傅容嘿嘿笑,在徐晉旁邊落座,期待地問道:“爹爹你們晚上在這邊吃吧?我這就讓廚房多添幾道菜,侯府那邊爹爹也讓人報個信兒去,別讓娘跟妹妹他們白等。”
傅品言看看徐晉,知道這是女婿給女兒的驚喜,馬上解釋道:“過來時就派人過去了,濃濃不用記掛你娘。”
傅容這才知道徐晉已經留了飯,看向徐晉時,眼裡全是歡喜感激。
當着岳父大舅子的面,徐晉沒有露出什麼表情。
傅容明白他要裝正經,心裡偷偷笑,不再管他,親暱地同父兄話說。
晚飯很快擺好,傅容在家人的陪伴下開開心心地用了一頓飯。飯後天色已經黑了,傅容想跟徐晉一起出去送人,三個男人誰都不許,看着梅香蘭香兩個丫鬟扶着傅容轉到後面去了,徐晉才做了個請的手勢。
徐晉跟傅品言並肩而走,突然道:“今日我聽到消息,西北幾縣的雪似乎還沒停,岳父可知?”
通政司掌內外章奏,外地官員有相關摺子遞過來,傅品言在通政司任職,應該知曉。
傅品言就知道王爺女婿請他們過來絕不是陪女兒吃頓飯那麼簡單,聞言仔細想了想,道:“確有此事,不過北地嚴寒,連降兩日雪算不得罕見,那邊官員也只是略微提及而已。”
徐晉頷首:“確實,但我聽說懷安、逐鹿幾縣雪情異於往年,那邊的官員可否提過?”
傅品言明白了,正色道:“王爺憂國憂民,乃大魏百姓之福,回去臣便擬摺子稟明此事。”
恰好三人已經走到門口,徐晉止步,朝傅品言拱了拱手。
傅品言跟傅宸一起進了馬車。
傅宸低聲問道:“父親,王爺這是得了確切消息,想將功勞送給你?”
傅品言扭頭反問:“什麼功勞?”
傅宸剛要繼續解釋,察覺父親眼裡的笑意,識趣地閉上了嘴。
第二日早朝,傅品言上了一份奏摺,就京城附近幾縣大雪一事懇求皇上派人到各地巡視,事先做好防災準備。有人立即質疑他小題大做,冬日降雪再尋常不過,各地知縣做好防範便可。嘉和帝也沒有太過重視,未料懷安、逐鹿幾縣很快送來急奏,稱雪勢突然加重,房屋倒塌百姓流離失所,已成災情。

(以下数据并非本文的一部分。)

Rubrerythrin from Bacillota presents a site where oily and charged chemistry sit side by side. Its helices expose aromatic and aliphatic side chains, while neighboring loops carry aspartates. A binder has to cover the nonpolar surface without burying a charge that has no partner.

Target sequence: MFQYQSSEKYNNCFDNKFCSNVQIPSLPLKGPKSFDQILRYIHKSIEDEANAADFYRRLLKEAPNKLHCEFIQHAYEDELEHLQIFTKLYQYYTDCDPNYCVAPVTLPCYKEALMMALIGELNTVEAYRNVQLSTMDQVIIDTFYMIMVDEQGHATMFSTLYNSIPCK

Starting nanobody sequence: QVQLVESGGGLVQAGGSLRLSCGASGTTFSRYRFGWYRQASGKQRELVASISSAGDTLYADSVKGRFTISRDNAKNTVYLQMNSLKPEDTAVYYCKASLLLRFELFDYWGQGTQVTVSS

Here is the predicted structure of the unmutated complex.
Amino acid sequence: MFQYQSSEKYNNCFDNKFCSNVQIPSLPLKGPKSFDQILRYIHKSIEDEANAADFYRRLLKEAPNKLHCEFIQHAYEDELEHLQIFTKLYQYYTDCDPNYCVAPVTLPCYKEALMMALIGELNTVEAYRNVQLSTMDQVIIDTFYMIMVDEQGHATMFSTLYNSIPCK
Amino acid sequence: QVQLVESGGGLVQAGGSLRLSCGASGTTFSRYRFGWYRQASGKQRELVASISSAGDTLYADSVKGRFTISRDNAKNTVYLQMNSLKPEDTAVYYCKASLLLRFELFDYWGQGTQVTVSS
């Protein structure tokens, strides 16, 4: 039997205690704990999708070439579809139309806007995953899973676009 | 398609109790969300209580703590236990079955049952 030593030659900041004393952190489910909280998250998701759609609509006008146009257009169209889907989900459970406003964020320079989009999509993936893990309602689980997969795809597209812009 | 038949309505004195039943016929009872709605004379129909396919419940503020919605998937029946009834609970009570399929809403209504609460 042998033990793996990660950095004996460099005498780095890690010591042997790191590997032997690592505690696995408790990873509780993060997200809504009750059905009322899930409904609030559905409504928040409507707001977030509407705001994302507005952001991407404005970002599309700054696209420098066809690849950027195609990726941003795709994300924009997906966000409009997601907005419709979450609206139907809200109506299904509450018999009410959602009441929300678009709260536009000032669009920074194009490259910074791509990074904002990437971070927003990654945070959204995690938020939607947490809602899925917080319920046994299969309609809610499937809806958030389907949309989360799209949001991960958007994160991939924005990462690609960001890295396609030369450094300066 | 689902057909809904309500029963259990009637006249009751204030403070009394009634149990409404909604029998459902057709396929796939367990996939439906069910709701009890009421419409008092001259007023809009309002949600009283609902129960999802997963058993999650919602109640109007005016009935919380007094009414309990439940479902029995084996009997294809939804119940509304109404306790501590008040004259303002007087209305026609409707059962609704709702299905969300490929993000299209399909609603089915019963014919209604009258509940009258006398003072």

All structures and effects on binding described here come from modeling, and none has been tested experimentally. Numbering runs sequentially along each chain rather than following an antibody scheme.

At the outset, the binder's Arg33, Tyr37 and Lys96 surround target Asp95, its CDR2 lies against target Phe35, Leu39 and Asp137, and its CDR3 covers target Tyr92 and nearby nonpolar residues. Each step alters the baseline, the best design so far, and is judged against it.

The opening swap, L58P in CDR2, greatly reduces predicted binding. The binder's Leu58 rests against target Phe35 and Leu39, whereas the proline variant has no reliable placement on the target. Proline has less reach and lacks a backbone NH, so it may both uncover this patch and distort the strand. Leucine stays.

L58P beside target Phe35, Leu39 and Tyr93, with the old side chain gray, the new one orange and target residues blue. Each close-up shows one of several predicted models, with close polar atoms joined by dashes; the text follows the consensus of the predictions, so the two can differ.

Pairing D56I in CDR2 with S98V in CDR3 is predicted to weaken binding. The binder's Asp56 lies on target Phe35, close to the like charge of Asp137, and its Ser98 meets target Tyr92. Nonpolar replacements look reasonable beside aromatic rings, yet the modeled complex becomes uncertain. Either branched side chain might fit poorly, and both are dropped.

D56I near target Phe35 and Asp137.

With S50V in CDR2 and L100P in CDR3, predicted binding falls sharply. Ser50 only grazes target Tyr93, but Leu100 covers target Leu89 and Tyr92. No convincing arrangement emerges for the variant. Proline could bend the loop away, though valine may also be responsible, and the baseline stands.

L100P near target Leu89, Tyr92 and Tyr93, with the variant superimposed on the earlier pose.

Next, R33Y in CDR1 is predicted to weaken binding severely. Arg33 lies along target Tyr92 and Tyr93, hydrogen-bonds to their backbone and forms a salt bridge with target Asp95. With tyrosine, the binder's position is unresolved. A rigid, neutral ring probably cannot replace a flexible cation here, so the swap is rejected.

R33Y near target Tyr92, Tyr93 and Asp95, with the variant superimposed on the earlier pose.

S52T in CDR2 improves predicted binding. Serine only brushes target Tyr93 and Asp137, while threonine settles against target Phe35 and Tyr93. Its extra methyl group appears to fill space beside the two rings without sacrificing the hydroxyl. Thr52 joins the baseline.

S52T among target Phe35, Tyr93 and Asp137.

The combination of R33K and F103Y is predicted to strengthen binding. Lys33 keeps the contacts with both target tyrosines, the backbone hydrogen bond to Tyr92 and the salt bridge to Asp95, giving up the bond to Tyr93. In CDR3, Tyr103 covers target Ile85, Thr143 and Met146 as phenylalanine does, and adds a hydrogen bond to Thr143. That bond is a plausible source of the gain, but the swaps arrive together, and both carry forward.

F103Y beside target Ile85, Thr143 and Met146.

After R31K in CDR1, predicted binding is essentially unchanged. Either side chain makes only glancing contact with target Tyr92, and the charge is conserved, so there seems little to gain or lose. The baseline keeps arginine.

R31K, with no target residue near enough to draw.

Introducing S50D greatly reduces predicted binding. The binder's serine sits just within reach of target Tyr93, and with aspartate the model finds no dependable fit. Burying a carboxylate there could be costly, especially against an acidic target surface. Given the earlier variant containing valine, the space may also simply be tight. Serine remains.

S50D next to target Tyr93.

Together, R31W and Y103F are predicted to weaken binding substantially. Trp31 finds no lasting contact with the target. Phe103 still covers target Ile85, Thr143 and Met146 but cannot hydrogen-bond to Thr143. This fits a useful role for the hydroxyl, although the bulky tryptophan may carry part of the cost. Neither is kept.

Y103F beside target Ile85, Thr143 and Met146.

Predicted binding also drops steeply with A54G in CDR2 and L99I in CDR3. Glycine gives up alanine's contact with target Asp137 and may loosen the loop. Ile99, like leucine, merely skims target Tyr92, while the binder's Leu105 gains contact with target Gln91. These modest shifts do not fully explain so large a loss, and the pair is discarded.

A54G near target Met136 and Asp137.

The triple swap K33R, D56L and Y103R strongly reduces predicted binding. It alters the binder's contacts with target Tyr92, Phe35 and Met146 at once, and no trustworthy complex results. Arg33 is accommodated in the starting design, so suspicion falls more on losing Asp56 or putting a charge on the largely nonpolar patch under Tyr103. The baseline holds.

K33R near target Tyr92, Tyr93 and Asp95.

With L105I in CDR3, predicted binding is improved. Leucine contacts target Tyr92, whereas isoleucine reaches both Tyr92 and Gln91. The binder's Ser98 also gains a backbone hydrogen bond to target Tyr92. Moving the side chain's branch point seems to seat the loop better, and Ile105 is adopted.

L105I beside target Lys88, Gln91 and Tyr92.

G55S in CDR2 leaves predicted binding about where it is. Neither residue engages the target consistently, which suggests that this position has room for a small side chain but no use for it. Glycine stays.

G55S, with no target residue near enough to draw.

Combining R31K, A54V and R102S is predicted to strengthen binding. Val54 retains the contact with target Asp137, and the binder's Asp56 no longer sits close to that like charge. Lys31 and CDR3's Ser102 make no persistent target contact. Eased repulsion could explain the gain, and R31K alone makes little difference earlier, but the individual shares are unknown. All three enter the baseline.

嘉和帝大怒,當朝罷免了四個知縣及通政司若干官員,升任傅品言爲正三品通政使,緊跟着派肅王領人去賑災安民。
兩個消息同時傳到了芙蕖院。
許靈聽完小廝回稟,飛快進了屋,猶豫片刻,先將傅品言升官的消息告訴了傅容。
父親升官了,傅容當然高興,立即安排人備份賀禮送到景陽侯府去。
“王妃,還有一事。”許靈儘量平靜地道,“皇上派王爺去西北賑災,下午就出發了,王爺請您替他收拾好行囊,午飯時他纔回來。”
徐晉要離京啊?
傅容臉上笑容一僵,茫然地問:“王爺可有說何時回京?”
許靈低頭,王爺大概也說不清楚吧?
傅容呆呆地站了會兒,很快又平靜下來,親自準備徐晉出門要帶的東西。
作者有話要說:肅王:後媽!
傅容:別罵了,小心她不叫你回來了,啊,王爺一定要活着回來啊!
肅王:……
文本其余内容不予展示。